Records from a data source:
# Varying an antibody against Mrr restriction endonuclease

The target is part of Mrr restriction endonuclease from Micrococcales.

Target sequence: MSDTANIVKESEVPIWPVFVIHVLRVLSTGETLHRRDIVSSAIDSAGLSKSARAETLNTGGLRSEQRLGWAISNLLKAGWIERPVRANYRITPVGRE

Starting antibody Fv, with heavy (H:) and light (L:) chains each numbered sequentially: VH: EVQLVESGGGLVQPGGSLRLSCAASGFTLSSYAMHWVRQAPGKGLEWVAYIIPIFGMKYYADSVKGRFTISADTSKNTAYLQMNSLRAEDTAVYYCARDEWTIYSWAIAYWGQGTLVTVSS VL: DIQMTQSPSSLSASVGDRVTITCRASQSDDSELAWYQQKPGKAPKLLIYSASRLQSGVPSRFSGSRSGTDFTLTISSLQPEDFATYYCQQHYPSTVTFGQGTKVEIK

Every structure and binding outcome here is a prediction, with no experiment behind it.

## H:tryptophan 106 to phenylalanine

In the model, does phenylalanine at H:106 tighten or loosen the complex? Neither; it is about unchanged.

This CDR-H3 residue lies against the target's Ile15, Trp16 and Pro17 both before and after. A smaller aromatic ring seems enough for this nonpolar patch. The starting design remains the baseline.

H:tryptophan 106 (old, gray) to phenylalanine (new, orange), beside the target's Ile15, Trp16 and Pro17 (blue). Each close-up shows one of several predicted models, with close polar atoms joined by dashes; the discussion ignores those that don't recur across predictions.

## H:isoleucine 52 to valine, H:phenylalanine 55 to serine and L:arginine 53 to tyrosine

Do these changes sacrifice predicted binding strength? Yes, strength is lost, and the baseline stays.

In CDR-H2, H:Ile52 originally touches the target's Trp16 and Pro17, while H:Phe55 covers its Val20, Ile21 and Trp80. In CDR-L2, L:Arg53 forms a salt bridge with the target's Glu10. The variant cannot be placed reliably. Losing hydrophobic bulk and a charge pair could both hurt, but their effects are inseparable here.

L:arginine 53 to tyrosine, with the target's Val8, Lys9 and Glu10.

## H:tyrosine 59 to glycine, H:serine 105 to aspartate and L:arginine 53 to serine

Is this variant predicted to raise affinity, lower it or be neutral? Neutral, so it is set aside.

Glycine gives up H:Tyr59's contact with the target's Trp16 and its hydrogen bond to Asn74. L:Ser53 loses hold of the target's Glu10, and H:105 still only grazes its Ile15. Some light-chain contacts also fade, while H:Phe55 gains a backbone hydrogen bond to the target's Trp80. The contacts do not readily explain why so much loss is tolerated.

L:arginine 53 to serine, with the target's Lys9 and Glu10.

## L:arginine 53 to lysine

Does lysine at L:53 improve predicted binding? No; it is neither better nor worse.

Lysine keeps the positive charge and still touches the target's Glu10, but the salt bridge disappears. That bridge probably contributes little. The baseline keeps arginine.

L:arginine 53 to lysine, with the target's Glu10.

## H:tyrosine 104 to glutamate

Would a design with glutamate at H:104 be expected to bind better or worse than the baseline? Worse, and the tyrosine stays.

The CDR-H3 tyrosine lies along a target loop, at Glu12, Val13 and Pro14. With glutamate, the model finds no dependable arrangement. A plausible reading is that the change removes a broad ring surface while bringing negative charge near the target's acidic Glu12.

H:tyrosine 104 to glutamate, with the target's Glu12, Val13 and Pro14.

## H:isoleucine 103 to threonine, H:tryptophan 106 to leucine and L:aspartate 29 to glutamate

* * *

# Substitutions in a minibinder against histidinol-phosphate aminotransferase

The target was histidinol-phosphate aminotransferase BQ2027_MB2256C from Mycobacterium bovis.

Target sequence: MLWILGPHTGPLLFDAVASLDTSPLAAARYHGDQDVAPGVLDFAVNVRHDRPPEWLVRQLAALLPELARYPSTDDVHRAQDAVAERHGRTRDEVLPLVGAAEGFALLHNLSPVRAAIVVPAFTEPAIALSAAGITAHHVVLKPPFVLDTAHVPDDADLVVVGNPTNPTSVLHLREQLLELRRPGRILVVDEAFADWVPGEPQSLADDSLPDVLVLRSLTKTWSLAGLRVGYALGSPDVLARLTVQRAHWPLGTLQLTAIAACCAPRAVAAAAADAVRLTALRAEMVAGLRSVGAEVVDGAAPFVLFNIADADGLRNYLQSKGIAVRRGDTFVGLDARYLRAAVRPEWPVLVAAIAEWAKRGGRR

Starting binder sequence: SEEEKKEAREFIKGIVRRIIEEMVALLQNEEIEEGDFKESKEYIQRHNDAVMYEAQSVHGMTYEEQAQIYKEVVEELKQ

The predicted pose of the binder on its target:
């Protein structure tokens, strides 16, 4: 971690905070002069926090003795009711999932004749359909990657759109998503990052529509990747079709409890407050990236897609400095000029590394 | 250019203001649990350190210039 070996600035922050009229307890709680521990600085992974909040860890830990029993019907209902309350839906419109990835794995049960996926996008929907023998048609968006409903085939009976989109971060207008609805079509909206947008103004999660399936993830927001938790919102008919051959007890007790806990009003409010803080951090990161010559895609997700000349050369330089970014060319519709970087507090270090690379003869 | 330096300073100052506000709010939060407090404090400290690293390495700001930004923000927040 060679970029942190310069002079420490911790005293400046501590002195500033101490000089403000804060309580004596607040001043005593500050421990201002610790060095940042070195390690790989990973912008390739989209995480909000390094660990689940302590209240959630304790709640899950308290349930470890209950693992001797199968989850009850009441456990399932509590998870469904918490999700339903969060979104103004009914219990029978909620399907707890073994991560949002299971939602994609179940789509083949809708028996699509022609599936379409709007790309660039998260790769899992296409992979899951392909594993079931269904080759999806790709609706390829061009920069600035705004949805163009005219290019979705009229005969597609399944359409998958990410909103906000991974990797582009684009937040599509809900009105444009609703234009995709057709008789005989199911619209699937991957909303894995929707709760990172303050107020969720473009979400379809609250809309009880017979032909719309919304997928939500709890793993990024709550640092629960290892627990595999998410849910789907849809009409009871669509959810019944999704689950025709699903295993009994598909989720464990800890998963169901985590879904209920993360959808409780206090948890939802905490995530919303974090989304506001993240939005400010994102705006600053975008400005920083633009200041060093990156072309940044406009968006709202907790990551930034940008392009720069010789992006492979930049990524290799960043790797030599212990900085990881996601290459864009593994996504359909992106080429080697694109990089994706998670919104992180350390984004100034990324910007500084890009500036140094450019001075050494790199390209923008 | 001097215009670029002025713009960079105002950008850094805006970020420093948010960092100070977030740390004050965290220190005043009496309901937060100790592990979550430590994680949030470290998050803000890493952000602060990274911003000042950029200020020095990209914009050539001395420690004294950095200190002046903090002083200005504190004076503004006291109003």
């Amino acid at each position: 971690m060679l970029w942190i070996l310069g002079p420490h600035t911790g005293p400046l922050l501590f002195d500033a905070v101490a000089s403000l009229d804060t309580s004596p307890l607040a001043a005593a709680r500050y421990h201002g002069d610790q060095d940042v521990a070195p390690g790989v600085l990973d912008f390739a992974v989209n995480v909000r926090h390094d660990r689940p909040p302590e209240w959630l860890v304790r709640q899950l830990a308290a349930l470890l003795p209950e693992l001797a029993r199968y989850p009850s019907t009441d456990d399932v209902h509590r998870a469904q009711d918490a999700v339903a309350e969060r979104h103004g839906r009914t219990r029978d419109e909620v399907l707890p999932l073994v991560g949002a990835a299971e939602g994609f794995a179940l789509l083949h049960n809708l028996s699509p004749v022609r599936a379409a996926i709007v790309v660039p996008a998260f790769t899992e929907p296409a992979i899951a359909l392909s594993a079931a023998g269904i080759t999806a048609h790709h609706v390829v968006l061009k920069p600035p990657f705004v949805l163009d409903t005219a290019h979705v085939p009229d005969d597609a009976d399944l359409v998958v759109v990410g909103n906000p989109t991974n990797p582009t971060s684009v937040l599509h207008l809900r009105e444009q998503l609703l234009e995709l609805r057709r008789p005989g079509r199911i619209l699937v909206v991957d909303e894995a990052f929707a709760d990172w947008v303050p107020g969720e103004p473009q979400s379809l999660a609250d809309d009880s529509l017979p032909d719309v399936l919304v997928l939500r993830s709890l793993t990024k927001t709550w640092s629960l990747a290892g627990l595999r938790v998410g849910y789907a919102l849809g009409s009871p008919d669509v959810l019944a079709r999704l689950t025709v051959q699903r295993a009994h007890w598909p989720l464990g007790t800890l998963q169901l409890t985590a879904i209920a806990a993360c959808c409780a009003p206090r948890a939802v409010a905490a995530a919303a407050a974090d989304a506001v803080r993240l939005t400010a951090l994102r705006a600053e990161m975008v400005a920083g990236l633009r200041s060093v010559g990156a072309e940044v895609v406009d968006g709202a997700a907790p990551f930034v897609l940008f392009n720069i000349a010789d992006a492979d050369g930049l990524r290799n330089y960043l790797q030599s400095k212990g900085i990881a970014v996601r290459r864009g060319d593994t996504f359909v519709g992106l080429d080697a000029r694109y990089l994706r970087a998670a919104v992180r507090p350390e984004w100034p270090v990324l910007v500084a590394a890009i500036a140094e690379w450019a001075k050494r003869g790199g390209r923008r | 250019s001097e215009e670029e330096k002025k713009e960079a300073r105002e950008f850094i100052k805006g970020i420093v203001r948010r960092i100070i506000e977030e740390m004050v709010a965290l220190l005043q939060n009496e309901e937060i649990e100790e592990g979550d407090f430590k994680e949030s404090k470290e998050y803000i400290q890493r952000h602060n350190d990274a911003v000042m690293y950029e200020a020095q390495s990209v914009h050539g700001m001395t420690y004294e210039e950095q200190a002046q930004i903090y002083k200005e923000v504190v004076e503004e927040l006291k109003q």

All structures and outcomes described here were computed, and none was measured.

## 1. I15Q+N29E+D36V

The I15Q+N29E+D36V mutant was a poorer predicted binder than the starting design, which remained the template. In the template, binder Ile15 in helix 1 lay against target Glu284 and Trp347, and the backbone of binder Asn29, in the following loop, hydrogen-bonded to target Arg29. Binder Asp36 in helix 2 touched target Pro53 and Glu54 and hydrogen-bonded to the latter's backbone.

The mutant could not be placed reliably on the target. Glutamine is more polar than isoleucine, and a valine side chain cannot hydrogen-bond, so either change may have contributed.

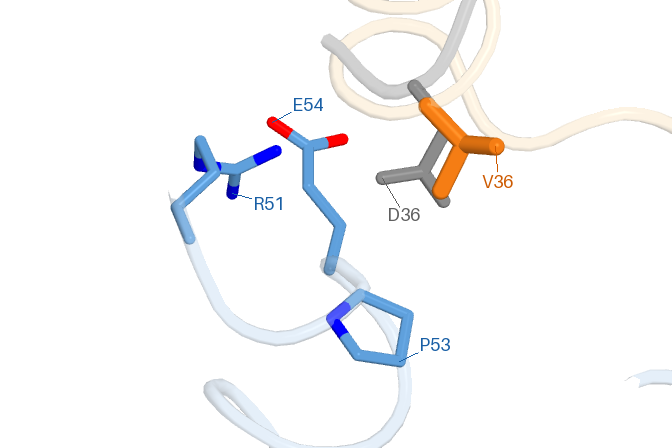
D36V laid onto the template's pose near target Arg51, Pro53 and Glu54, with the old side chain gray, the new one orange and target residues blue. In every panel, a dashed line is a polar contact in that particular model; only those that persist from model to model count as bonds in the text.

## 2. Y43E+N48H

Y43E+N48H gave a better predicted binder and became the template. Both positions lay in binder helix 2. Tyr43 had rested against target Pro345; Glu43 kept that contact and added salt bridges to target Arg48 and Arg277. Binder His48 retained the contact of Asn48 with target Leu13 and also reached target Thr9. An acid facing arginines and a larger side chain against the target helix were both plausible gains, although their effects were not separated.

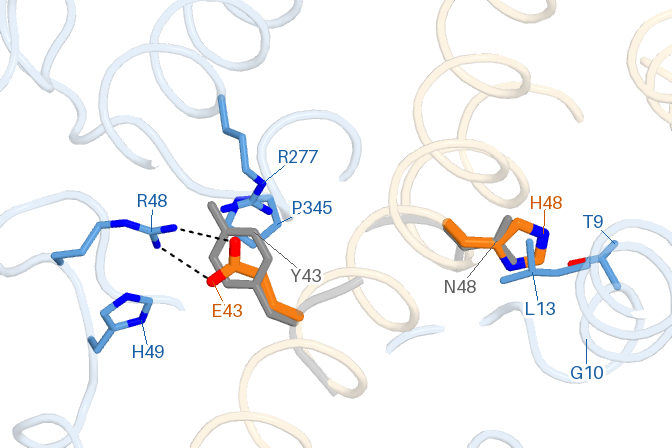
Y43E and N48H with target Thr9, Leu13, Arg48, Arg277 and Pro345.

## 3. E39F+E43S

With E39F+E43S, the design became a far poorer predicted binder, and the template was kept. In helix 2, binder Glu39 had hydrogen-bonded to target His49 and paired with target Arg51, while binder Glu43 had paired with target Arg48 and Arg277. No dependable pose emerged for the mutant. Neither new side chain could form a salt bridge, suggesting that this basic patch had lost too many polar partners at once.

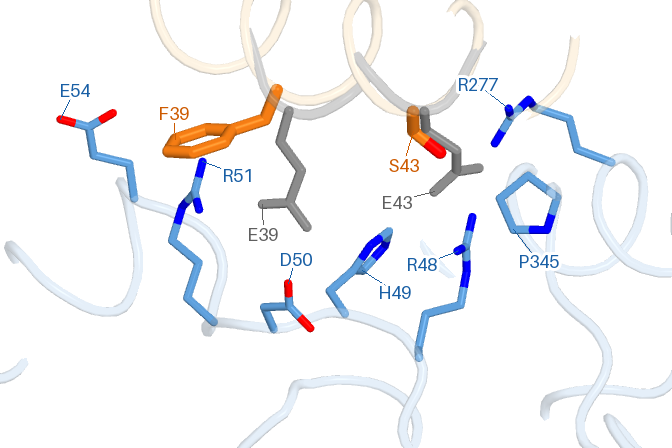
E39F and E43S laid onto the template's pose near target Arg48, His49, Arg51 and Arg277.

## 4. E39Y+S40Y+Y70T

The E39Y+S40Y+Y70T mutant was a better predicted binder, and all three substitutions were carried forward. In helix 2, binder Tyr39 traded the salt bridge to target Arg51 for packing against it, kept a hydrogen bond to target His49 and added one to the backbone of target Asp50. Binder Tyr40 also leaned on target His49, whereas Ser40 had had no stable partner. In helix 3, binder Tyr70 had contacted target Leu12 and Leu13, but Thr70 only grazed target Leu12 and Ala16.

**Task statement**
Lines in the data that hold "endonuclease" must be located and copied.

**Output for this exercise**
# Varying an antibody against Mrr restriction endonuclease
The target is part of Mrr restriction endonuclease from Micrococcales.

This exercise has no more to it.